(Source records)
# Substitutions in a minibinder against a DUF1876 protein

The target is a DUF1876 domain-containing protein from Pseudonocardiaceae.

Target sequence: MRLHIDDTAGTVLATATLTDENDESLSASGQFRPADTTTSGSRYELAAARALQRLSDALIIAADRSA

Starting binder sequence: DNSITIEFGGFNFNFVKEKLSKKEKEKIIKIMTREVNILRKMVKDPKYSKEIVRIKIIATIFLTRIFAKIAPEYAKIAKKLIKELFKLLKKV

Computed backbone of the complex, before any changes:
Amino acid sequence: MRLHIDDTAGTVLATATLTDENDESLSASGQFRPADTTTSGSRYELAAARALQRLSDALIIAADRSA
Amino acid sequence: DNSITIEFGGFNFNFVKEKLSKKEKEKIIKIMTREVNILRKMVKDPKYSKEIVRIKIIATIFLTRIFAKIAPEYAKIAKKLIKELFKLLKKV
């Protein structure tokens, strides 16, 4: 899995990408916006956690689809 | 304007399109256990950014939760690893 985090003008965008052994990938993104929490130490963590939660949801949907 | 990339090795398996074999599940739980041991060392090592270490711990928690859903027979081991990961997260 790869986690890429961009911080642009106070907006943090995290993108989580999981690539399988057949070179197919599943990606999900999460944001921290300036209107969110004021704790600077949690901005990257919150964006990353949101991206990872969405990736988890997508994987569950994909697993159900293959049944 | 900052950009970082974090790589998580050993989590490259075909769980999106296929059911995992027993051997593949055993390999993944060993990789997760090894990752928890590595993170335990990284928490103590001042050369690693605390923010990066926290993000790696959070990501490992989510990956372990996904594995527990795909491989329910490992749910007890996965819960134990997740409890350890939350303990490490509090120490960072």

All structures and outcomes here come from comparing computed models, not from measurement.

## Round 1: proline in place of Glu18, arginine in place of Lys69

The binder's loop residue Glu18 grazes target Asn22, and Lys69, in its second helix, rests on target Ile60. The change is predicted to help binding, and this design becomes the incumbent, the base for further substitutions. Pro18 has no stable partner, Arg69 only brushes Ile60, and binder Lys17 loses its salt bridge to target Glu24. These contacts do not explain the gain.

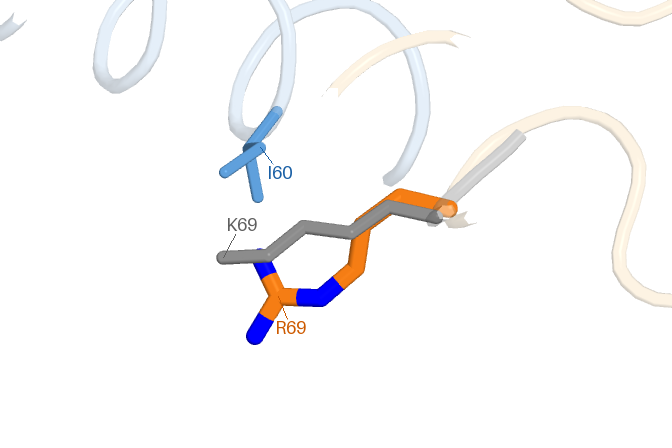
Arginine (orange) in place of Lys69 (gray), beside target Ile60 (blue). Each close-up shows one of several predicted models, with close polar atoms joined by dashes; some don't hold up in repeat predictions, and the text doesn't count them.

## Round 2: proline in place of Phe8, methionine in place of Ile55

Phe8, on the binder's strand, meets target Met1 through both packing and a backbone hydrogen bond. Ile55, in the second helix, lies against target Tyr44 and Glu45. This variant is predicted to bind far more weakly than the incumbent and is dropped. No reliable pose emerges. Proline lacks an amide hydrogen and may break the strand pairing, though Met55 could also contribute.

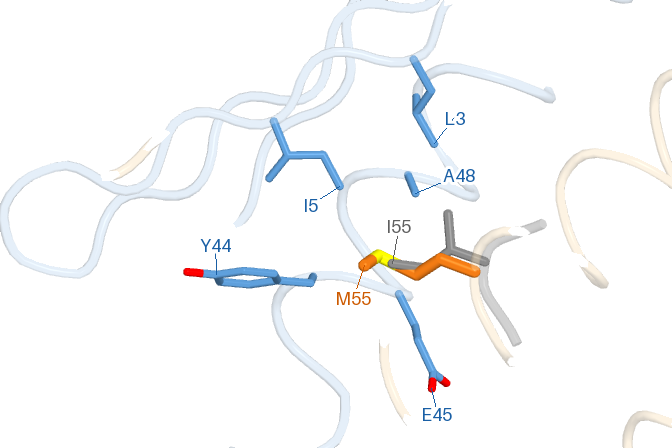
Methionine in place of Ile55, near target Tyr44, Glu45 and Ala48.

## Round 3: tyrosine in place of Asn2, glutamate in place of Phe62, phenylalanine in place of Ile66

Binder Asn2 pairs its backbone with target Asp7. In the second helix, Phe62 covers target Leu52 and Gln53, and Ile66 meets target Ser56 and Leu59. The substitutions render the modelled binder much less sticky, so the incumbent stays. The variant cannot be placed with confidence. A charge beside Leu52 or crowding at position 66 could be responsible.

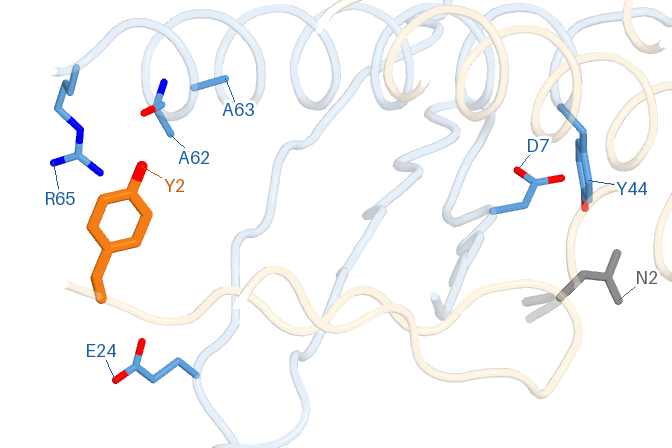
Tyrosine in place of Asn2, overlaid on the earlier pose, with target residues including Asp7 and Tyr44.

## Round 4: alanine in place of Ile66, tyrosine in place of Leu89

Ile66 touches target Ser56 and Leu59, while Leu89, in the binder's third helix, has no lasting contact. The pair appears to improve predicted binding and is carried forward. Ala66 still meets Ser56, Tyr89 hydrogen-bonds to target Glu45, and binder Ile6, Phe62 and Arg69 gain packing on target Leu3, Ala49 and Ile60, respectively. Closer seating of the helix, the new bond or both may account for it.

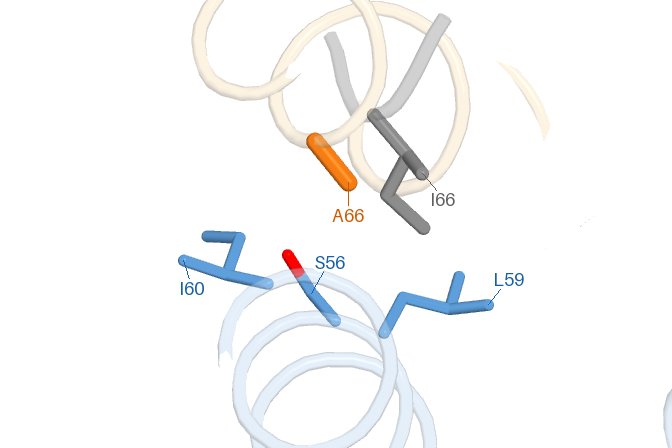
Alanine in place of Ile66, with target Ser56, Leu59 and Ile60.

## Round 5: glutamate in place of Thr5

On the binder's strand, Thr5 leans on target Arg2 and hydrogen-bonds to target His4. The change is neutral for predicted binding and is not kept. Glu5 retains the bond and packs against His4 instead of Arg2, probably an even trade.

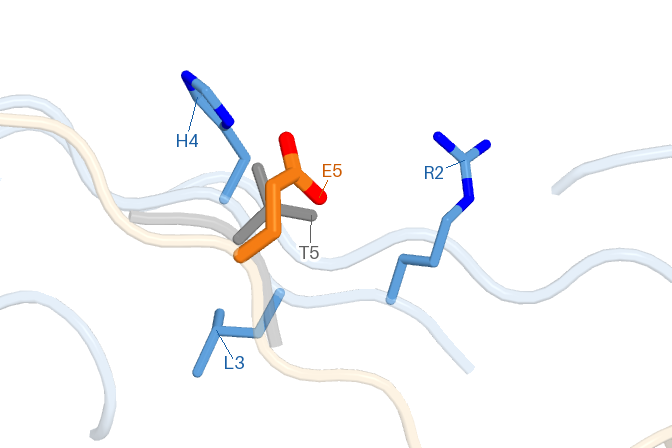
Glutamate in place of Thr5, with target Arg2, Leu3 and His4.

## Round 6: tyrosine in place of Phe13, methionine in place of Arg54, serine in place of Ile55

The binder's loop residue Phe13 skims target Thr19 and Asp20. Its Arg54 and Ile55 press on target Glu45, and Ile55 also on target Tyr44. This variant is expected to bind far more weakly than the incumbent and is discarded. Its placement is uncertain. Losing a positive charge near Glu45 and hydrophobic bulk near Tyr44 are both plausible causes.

» **Task prompt**
Going through the entries, return every line holding the word "second".

» **Written answer**
The binder's loop residue Glu18 grazes target Asn22, and Lys69, in its second helix, rests on target Ile60. The change is predicted to help binding, and this design becomes the incumbent, the base for further substitutions. Pro18 has no stable partner, Arg69 only brushes Ile60, and binder Lys17 loses its salt bridge to target Glu24. These contacts do not explain the gain.
Phe8, on the binder's strand, meets target Met1 through both packing and a backbone hydrogen bond. Ile55, in the second helix, lies against target Tyr44 and Glu45. This variant is predicted to bind far more weakly than the incumbent and is dropped. No reliable pose emerges. Proline lacks an amide hydrogen and may break the strand pairing, though Met55 could also contribute.
Binder Asn2 pairs its backbone with target Asp7. In the second helix, Phe62 covers target Leu52 and Gln53, and Ile66 meets target Ser56 and Leu59. The substitutions render the modelled binder much less sticky, so the incumbent stays. The variant cannot be placed with confidence. A charge beside Leu52 or crowding at position 66 could be responsible.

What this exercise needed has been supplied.